____ Data provided
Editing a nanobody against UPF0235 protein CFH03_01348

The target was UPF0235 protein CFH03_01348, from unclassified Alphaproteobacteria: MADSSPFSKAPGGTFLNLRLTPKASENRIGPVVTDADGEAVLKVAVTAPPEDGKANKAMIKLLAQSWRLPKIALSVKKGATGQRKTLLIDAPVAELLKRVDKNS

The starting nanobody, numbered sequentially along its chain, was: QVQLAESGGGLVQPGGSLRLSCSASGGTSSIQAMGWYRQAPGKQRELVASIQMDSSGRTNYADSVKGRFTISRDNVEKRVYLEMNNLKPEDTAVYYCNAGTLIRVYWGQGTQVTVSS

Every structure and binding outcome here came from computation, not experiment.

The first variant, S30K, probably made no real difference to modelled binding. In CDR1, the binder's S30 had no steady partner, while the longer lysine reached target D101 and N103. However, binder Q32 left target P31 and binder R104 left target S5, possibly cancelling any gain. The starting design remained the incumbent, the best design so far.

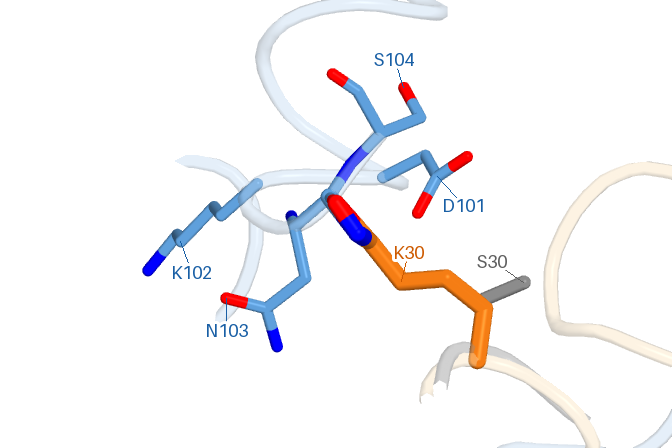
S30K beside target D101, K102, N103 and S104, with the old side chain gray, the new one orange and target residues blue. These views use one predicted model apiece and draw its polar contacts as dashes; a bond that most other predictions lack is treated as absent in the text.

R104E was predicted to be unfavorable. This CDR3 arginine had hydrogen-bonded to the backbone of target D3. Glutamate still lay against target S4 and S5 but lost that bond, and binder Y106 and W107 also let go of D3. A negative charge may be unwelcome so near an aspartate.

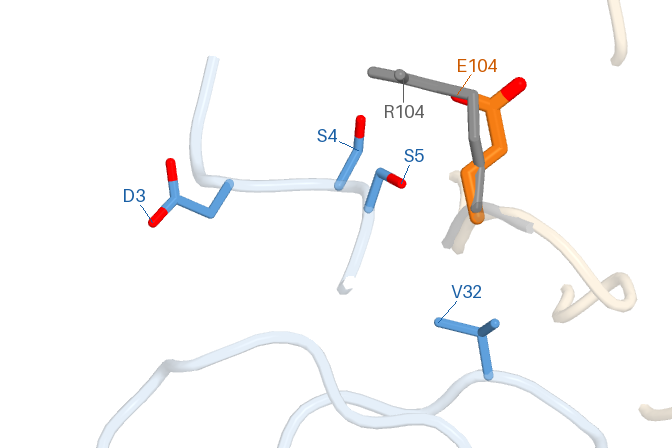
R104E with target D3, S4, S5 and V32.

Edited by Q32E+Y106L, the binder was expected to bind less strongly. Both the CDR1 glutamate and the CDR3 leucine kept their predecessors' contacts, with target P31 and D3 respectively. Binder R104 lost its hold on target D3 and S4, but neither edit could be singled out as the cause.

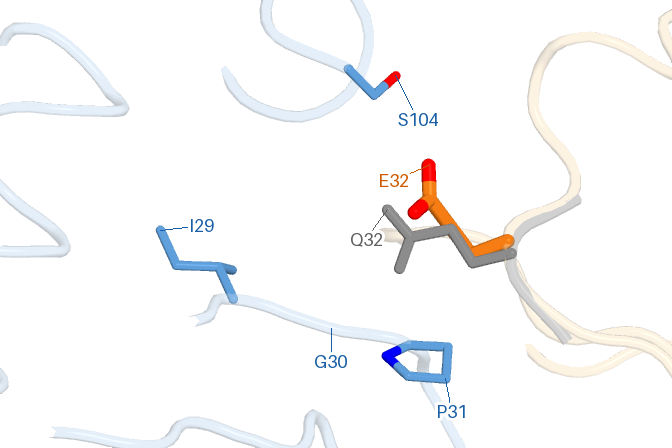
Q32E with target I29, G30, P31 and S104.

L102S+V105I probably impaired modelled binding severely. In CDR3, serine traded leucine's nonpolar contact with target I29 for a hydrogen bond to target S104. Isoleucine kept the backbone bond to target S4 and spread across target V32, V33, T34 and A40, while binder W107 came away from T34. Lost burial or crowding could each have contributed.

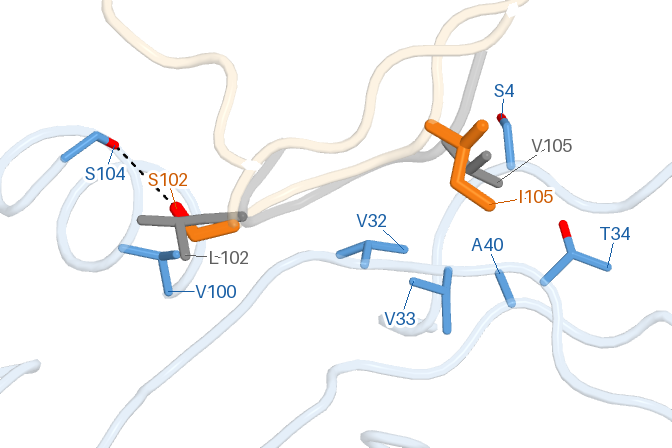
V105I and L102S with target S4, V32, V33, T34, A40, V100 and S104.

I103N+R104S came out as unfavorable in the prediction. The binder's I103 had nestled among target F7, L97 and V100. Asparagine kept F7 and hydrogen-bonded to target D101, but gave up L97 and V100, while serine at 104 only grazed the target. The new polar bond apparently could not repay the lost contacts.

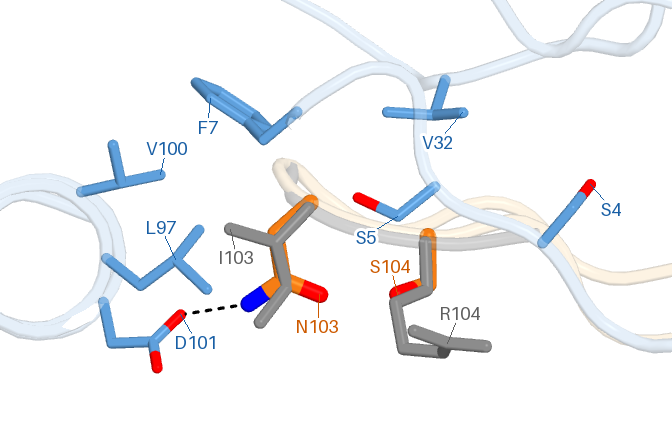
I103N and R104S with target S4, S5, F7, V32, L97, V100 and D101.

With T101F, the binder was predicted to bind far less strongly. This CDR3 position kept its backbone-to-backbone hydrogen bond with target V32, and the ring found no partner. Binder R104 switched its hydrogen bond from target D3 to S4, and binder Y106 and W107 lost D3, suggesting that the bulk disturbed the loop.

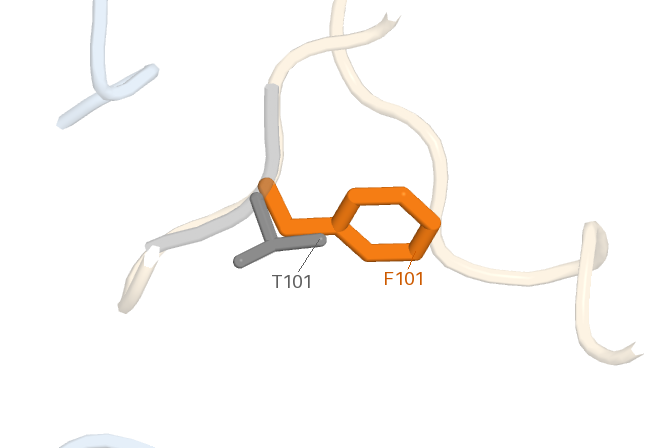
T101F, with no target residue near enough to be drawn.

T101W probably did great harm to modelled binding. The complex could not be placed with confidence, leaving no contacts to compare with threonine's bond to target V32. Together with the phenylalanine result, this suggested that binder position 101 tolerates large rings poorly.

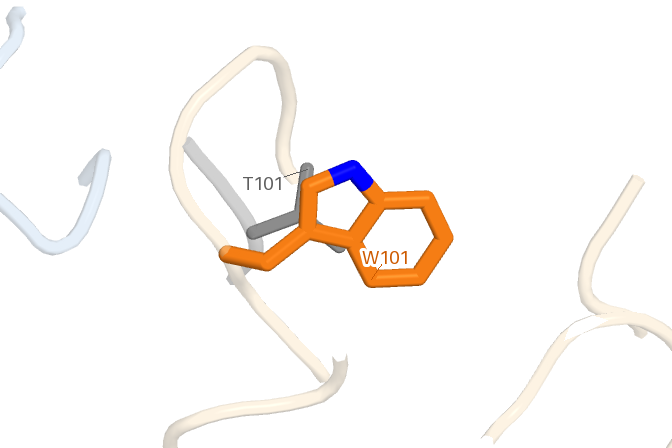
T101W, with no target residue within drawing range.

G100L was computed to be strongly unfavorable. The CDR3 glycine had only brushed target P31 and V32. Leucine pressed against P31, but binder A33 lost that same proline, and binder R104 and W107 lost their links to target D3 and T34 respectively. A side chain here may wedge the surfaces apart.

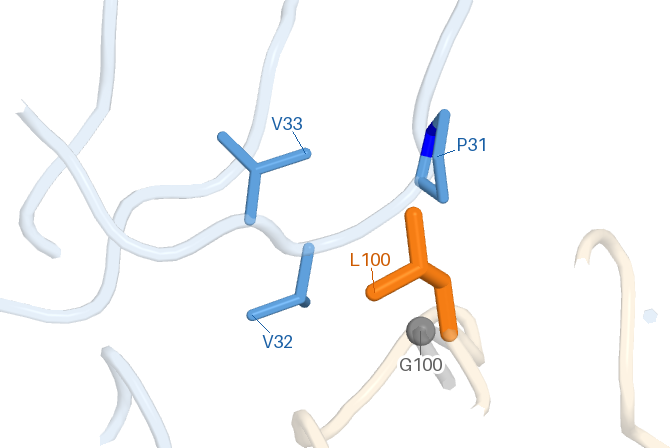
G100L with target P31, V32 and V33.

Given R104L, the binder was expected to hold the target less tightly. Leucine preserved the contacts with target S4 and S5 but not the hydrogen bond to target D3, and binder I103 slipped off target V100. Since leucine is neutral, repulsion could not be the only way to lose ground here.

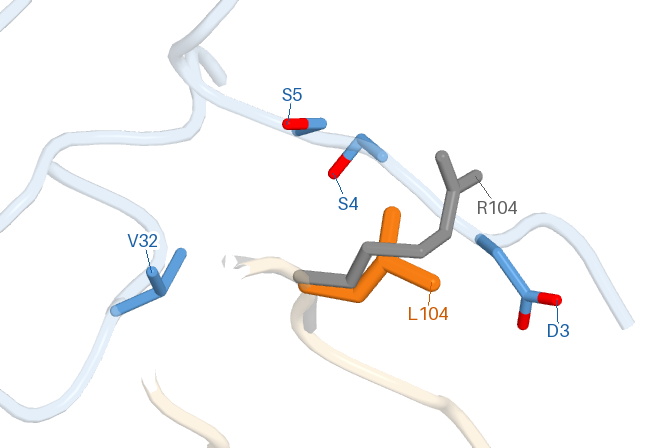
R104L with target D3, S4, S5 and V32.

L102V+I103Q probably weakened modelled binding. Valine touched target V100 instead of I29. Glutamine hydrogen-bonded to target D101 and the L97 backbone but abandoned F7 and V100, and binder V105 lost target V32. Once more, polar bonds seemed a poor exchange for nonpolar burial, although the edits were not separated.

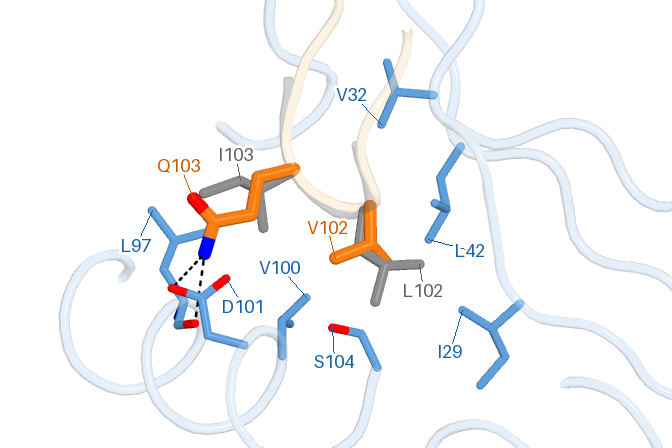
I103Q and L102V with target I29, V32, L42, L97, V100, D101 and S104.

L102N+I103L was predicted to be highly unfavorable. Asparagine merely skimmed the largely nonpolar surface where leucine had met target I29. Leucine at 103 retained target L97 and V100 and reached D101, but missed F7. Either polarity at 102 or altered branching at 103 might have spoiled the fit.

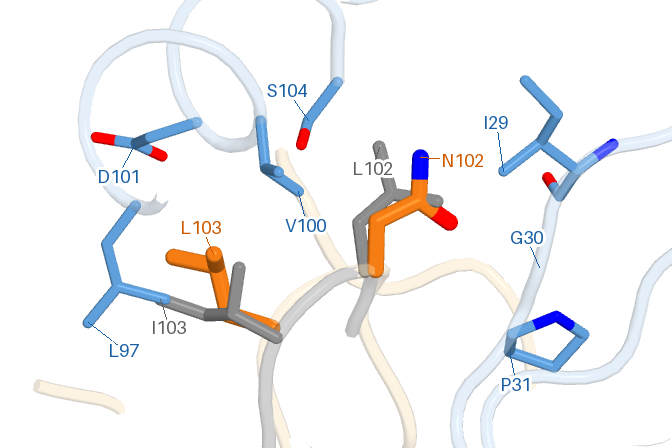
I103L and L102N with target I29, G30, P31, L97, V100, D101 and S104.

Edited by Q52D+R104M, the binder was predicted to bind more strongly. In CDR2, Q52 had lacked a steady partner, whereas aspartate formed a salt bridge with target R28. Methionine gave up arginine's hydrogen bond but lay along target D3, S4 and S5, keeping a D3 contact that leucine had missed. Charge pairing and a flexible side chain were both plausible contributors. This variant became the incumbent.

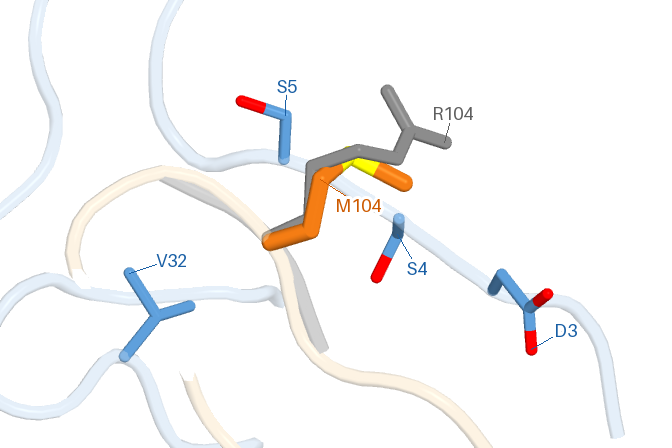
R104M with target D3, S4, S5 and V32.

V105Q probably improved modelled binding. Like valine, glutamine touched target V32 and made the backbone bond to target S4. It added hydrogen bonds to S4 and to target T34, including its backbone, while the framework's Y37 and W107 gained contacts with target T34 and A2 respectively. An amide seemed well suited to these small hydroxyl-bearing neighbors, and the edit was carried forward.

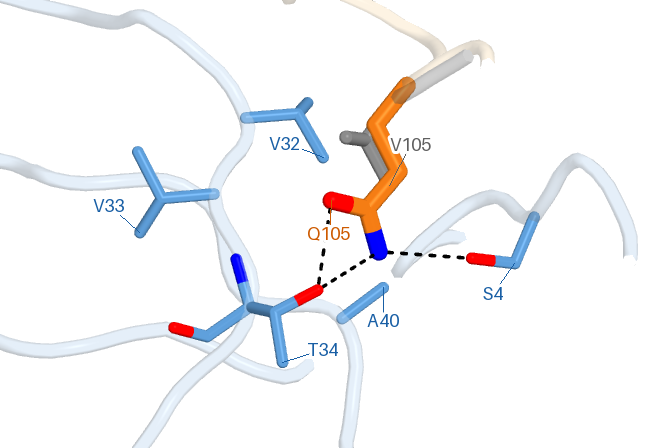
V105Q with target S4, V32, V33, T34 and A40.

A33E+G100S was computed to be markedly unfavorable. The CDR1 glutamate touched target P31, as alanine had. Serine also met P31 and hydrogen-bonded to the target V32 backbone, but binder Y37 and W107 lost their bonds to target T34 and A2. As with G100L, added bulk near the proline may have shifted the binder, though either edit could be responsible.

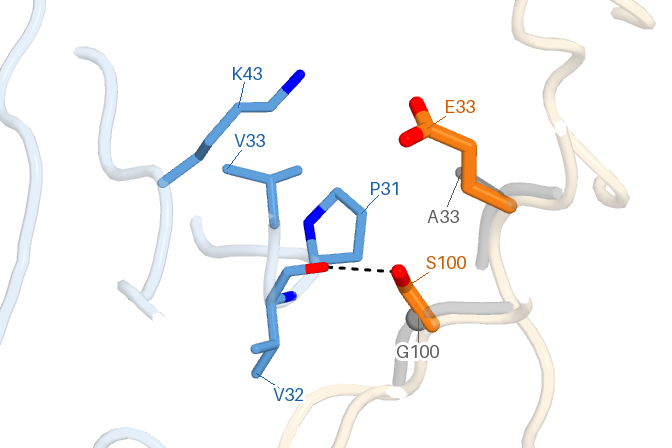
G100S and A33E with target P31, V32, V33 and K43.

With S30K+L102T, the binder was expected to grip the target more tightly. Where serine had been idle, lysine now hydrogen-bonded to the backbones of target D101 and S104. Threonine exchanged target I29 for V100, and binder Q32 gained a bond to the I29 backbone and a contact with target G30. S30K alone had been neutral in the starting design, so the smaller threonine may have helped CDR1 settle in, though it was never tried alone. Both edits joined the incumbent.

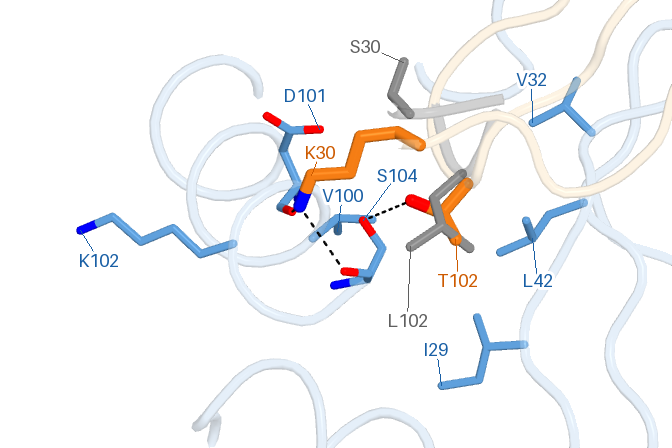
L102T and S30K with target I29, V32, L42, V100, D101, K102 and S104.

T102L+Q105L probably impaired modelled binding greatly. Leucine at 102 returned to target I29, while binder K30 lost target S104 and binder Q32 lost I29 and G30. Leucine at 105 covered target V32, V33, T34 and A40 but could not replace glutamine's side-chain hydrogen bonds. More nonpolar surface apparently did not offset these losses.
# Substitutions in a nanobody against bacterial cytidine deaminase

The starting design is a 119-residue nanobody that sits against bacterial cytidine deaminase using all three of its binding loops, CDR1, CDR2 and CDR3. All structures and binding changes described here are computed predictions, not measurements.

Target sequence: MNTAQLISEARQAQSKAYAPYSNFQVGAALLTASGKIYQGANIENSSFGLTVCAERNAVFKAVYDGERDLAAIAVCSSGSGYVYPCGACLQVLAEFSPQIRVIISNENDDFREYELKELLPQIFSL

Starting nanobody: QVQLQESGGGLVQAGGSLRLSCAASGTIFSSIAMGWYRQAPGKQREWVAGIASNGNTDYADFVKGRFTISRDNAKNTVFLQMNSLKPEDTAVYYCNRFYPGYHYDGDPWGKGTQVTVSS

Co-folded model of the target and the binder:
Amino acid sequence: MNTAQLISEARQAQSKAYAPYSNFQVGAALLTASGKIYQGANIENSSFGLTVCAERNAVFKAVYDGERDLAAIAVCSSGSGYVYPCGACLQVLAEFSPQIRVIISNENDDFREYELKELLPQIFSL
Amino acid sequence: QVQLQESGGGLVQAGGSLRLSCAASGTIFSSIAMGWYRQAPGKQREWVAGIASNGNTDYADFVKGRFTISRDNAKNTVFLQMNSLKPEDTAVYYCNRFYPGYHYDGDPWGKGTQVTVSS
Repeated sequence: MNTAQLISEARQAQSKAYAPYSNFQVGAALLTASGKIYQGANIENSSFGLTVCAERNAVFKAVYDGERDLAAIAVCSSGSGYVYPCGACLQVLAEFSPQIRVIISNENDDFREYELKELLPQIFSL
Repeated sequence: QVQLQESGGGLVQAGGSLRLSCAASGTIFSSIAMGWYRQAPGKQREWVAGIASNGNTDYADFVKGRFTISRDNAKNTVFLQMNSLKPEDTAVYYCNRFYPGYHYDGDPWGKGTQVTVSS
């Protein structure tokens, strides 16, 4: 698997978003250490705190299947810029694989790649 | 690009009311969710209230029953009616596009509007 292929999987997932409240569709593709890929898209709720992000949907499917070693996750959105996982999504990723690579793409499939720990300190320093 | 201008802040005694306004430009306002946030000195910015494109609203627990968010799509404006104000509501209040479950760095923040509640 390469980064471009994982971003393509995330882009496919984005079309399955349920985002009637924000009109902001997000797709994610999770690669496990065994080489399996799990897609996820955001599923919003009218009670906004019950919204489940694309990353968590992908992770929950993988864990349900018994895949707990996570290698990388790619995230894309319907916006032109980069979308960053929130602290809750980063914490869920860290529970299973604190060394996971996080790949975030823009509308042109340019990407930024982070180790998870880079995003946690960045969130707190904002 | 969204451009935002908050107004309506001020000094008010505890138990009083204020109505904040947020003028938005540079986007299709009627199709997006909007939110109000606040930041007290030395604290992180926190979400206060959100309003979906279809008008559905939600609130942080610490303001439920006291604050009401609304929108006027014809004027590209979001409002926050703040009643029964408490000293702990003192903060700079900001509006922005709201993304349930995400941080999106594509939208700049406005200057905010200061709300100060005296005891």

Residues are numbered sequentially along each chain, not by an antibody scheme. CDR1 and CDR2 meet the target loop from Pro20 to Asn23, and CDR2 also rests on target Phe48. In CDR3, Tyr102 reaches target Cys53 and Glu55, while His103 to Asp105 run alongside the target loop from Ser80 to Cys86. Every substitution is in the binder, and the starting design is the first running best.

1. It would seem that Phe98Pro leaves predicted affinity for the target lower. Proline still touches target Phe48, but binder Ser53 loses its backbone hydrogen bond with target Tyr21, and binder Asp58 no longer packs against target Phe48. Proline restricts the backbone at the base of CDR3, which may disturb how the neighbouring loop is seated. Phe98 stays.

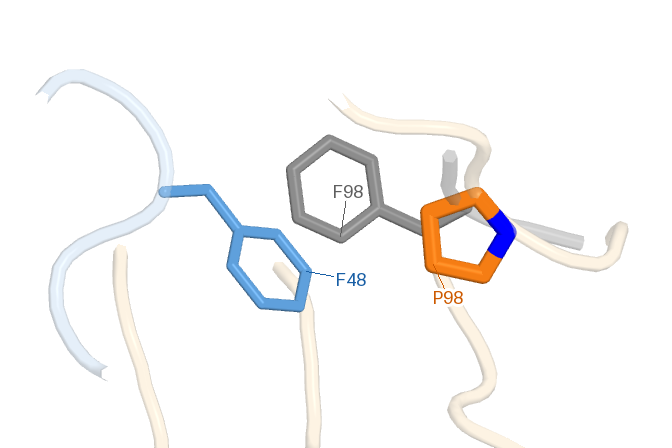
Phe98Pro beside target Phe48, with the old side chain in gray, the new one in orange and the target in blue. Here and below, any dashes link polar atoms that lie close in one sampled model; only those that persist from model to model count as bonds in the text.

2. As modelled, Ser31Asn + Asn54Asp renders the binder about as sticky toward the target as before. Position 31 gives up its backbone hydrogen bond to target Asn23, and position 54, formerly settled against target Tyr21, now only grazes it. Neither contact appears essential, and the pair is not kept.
________
**Instructions to follow**
In the listing above, find the line with "R104E was predicted" and the line with "V105I and L102S". Output both, plus every line between them, and no pictures.

**Answer box**
R104E was predicted to be unfavorable. This CDR3 arginine had hydrogen-bonded to the backbone of target D3. Glutamate still lay against target S4 and S5 but lost that bond, and binder Y106 and W107 also let go of D3. A negative charge may be unwelcome so near an aspartate.

R104E with target D3, S4, S5 and V32.

Edited by Q32E+Y106L, the binder was expected to bind less strongly. Both the CDR1 glutamate and the CDR3 leucine kept their predecessors' contacts, with target P31 and D3 respectively. Binder R104 lost its hold on target D3 and S4, but neither edit could be singled out as the cause.

Q32E with target I29, G30, P31 and S104.

L102S+V105I probably impaired modelled binding severely. In CDR3, serine traded leucine's nonpolar contact with target I29 for a hydrogen bond to target S104. Isoleucine kept the backbone bond to target S4 and spread across target V32, V33, T34 and A40, while binder W107 came away from T34. Lost burial or crowding could each have contributed.

V105I and L102S with target S4, V32, V33, T34, A40, V100 and S104.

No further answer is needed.